Second, Keywell argues that question one of the special verdict form presented to the jury (“Question 1”) was improper because it merged Keywell’s distinct claims that Piper had (1) committed legal malpractice and/or (2) breached its fiduciary duty. We review the district court’s formulation of special interrogatories under Fed.R.Civ.P. 49 for an abuse of discretion. Vichare v. AM-BAC Inc., 106 F.3d 457, 465 (2d Cir. 1996). The questions must be read in conjunction with the judge’s instructions to the jury, and reversal is warranted “if the questions [1] mislead or confuse the jury, or [2] if they inaccurately frame the issues to be resolved by the jury.” Id. We agree with the district court that the wording of its question allowed the jury to find either a breach of fiduciary duty or a legal malpractice, and to consider each claim separately. The district court combined the two claims into one question because they were so interrelated, and because the court sought to avoid an inconsistent verdict. The court also adequately instructed the jury on each of Keywell’s causes of action. Thus, the district court’s merger and phrasing of the two claims in Question 1 was not an abuse of discretion.
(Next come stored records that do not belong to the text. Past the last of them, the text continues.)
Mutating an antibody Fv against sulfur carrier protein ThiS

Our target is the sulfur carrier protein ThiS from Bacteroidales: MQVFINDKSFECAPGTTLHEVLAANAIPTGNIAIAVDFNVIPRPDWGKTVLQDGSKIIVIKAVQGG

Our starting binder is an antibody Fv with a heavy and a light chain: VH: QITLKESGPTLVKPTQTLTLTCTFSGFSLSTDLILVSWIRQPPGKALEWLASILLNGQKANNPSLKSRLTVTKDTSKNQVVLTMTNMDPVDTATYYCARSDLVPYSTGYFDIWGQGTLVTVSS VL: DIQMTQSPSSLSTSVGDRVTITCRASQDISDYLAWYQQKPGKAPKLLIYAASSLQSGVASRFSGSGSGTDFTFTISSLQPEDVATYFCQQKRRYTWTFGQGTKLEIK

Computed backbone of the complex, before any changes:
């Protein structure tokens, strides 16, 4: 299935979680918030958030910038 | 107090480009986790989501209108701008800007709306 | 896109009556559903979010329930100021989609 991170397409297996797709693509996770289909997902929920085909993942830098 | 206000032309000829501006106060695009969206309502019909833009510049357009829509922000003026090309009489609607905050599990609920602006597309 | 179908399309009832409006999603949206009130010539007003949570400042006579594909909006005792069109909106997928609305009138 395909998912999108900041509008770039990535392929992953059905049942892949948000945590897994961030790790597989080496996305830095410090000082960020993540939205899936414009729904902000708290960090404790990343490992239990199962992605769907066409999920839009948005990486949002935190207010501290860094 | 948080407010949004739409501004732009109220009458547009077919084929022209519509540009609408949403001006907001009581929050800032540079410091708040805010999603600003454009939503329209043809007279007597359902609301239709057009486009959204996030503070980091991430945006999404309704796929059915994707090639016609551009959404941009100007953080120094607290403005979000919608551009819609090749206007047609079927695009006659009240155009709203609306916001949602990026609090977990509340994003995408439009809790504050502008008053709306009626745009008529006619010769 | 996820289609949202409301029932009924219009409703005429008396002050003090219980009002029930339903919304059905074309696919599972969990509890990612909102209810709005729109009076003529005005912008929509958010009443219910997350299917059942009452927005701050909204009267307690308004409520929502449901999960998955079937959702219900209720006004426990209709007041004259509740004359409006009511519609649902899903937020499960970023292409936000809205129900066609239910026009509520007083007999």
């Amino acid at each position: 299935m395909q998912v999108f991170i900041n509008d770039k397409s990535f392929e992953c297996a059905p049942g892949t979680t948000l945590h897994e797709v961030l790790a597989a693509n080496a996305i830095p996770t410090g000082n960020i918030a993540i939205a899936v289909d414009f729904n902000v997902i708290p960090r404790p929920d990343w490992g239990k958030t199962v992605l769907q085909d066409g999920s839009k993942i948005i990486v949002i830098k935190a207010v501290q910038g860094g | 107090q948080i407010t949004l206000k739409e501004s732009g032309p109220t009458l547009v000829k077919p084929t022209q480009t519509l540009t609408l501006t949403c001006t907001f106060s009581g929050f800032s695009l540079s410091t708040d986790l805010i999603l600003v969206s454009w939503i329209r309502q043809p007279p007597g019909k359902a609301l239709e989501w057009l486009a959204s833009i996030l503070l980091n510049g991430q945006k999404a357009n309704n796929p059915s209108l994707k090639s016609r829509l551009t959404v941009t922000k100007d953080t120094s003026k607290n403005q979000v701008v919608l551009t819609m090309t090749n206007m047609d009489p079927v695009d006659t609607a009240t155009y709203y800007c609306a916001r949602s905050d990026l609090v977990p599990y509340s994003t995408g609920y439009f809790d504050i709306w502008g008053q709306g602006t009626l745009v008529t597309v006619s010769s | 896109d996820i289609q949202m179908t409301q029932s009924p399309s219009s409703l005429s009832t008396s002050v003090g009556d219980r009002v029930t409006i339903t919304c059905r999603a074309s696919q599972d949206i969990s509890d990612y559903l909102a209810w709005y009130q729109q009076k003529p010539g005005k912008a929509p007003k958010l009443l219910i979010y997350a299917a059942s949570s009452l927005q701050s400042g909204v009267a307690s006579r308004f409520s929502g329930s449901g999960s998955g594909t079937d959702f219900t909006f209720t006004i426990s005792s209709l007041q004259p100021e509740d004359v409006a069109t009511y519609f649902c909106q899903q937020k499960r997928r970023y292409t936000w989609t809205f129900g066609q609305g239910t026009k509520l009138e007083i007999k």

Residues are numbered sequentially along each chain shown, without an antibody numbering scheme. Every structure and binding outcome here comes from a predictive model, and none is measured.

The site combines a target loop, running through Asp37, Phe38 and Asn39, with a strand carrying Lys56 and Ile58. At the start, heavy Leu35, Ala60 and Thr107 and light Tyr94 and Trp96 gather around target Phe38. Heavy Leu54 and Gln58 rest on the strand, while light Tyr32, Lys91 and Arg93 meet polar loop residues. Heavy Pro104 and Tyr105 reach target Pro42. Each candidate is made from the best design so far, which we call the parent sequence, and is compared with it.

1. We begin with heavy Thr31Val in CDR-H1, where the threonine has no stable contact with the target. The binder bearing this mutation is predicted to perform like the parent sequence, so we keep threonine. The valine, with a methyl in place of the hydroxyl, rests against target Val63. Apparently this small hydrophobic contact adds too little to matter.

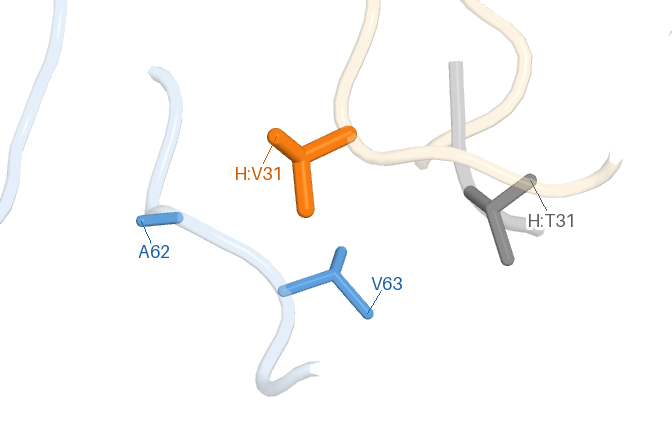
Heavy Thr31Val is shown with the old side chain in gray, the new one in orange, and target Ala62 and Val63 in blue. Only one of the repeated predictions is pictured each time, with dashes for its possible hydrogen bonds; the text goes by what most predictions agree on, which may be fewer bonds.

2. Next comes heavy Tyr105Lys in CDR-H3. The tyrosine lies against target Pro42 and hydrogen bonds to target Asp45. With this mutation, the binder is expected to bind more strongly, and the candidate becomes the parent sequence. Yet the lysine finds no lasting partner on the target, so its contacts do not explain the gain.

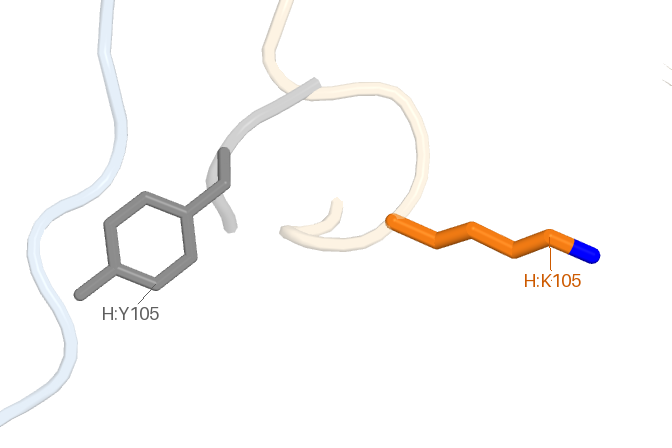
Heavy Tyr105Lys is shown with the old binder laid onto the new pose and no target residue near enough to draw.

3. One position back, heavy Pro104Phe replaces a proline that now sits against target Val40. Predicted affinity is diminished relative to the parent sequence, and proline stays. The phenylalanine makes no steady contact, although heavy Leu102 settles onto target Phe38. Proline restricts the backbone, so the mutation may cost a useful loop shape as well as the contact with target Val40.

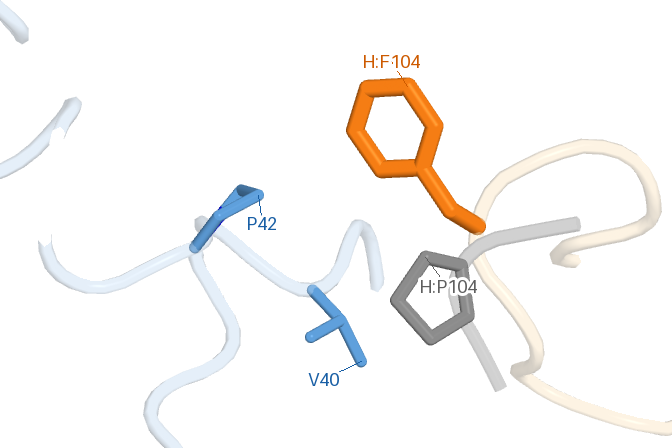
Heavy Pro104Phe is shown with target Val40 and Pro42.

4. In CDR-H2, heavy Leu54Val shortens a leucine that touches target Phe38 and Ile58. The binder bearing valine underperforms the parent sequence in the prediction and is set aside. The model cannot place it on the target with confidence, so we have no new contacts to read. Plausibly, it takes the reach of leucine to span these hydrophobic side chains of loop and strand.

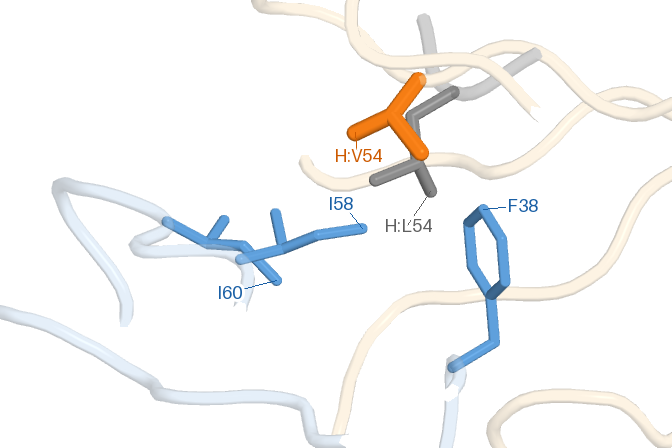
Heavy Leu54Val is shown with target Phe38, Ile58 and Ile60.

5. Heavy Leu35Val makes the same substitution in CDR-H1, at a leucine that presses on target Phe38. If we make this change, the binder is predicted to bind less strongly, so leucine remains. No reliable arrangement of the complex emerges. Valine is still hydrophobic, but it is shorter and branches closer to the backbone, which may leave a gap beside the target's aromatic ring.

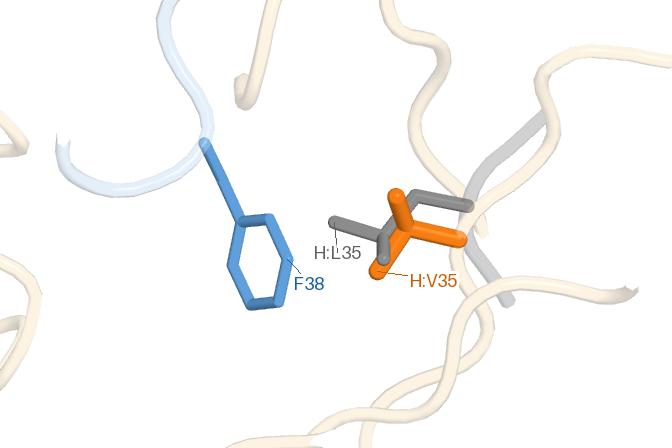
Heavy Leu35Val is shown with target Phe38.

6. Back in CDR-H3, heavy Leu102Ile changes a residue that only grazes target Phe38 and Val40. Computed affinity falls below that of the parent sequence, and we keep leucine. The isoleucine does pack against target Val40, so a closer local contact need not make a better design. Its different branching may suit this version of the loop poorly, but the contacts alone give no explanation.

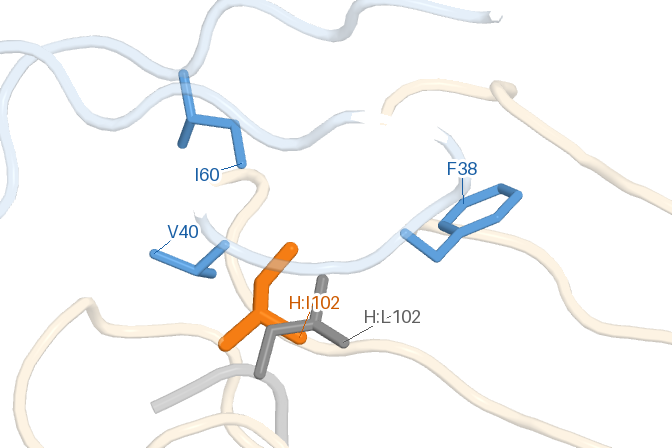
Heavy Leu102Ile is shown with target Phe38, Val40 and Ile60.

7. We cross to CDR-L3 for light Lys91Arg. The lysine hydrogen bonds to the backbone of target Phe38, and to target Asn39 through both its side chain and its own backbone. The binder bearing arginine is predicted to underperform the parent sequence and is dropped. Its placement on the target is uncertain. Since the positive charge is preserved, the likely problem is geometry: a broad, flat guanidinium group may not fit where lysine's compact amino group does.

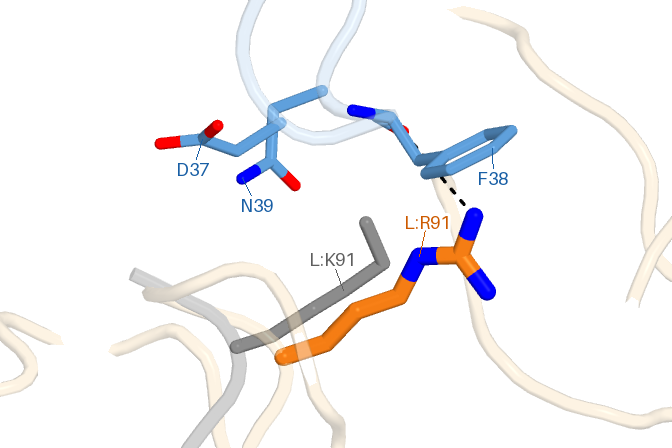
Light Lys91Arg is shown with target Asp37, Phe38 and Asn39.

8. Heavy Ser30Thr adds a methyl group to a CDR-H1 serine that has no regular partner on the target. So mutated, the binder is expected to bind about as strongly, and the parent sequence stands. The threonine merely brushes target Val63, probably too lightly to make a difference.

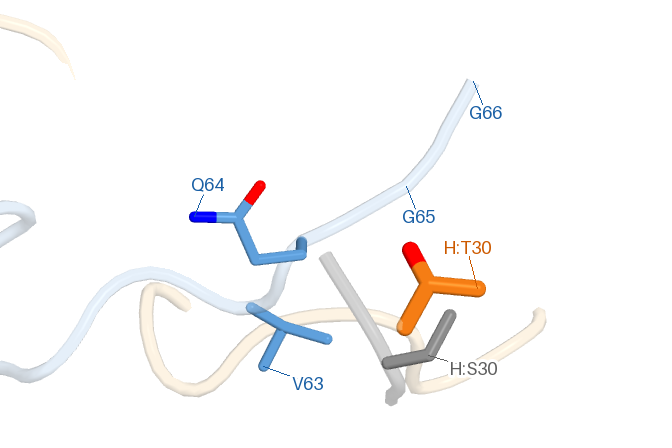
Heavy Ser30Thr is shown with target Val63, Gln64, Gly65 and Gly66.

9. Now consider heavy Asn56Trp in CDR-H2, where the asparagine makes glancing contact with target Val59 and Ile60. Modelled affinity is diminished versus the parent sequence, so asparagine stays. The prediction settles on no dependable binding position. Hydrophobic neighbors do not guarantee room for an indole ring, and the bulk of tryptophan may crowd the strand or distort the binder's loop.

Third, Keywell argues that the district court erred in granting summary judgment to Piper on Keywell's claims arising out of the 1989 Release. This court reviews the district court’s grant of summary judgment de novo, construing all evidence in favor of the non-moving party. Regional Econ. Cmty. Action Program, Inc. v. City of Middletown, 294 F.3d 35, 45 (2d Cir.2002). Summary judgment is proper, however, when “the record taken as a whole could not lead a rational trier of fact to find for the non-moving party.” Id. Keywell claims that Piper provided erroneous advice about the 1989 Release, advising that Keywell’s CERCLA rights against VacAir would survive the release. We agree with the district that “there is no evidence that Piper’s representation in connection with the release caused any damages independent of those allegedly attributable to Piper’s 1987 representation.” Even if these damages stemmed from the 1987 representation, the jury found that Piper did not commit legal mal[341]*341practice or breach its fiduciary duty in 1987. In Keywell Corp. v. Weinstein, in which Keywell sued the VacAir shareholders for fraud and CERCLA liability, this court held that “the parties unambiguously allocated liability for CERCLA losses in the Purchase Agreement,” and thus, Keywell’s CERCLA liability was determined in 1987 and not affected by the 1989 Release. Keywell Corp. v. Weinstein, 33 F.3d 159, 165-66 (2d Cir.1994).